Friday, June 20, 2014

Ride


The train to the top.

For ever since the world was created, people have seen the earth and sky. Through everything God made, they can clearly see his invisible qualities--his eternal power and divine nature. So they have no excuse for not knowing God. Romans 1:20

I don’t know why, but when I’m feeling run down and distant from God, I need to ride.  Just get away.  So with that in mind, we just finished putting on over 8,000 miles on my little blue Vibe. Some ride, huh?

On our ride Susie and I went all the way to the top of Pike’s Peak outside of Colorado Springs. 14,115 ft. Ok, we did not push my little blue Vibe to the top, we took a train. Not accustomed to such high attitude, one’s head gets a little light, almost headachy. But from the top of the peak, you can see so much. And God’s creation becomes so much clearer.

In 1893 a college professor by the name of Katharine Lee Bates rode from Massachusetts to Colorado Springs in a train, and one day while on top of Pikes Peak, no doubt feeling a light head and perhaps a dim headache, a poem came to her.  After she returned down to Colorado Springs, she started writing down the words that had come to her. And it read fairly much like this:

The train at the top.
O beautiful for spacious skies,
For amber waves of grain,
For purple mountain majesties
Above the enameled plain!
America! America!
God shed His grace on thee,
Till souls wax fair as earth and air
And music-hearted sea!

O beautiful for pilgrim feet
Whose stern, impassioned stress
A thoroughfare for freedom beat
Across the wilderness!
America!
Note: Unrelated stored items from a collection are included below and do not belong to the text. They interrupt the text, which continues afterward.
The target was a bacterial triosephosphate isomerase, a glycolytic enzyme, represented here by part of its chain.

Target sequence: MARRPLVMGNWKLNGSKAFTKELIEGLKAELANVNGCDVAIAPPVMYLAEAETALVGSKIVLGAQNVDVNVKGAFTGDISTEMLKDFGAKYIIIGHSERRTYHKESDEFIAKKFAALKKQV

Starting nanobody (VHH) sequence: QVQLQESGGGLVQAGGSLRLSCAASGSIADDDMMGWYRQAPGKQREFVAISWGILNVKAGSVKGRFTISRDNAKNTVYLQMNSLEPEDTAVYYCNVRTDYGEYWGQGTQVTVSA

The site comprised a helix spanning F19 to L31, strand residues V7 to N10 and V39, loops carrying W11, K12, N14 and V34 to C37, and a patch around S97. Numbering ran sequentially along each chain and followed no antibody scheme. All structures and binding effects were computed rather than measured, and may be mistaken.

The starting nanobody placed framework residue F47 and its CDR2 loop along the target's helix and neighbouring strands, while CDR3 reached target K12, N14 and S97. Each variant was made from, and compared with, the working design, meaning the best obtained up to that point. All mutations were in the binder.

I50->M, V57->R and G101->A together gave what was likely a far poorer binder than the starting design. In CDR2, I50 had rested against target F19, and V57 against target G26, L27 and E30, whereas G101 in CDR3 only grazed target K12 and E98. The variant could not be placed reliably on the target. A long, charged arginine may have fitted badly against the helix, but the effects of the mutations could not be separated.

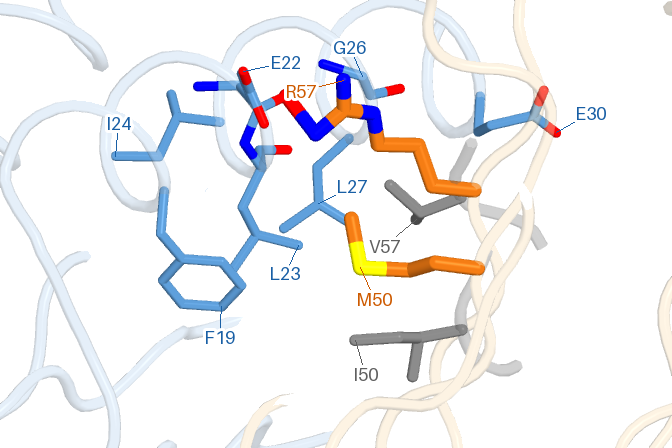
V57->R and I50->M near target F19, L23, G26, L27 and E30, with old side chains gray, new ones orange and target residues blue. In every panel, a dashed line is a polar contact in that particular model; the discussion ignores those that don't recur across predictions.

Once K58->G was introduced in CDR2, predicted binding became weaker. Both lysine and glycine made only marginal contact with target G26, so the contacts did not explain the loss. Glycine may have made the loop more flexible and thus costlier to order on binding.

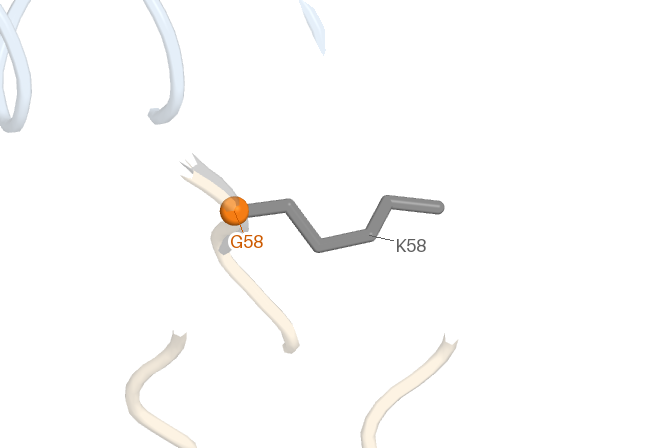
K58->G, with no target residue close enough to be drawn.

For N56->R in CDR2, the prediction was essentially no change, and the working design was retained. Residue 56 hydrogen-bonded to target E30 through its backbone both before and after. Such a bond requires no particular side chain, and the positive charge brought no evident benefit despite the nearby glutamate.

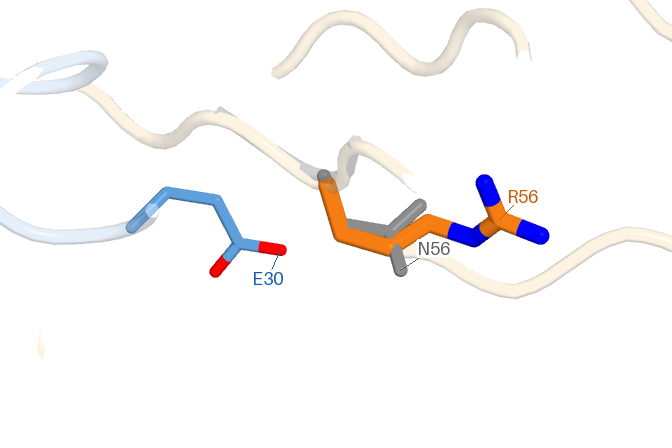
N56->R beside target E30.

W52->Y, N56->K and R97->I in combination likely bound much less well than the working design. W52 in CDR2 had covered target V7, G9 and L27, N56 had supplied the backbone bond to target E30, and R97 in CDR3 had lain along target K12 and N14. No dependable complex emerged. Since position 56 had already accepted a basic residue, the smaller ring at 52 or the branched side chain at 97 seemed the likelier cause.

America!
God shed His grace on thee
Till paths be wrought through wilds of thought
By pilgrim foot and knee!

The words have changed some through the years, and in 1904 the words were set to the tune of "O Mother Dear, Jerusalem" by Samuel Ward.

Sometimes it takes a ride to see what God has done.  As Paul says, even needing that ride does not leave me with an excuse. For I should be able to “clearly see his invisible qualities--his eternal power and divine nature” no matter where I am and what I am doing.  Maybe I need to approach each day as if it is a ride.

Where are you riding to today? And what can you see?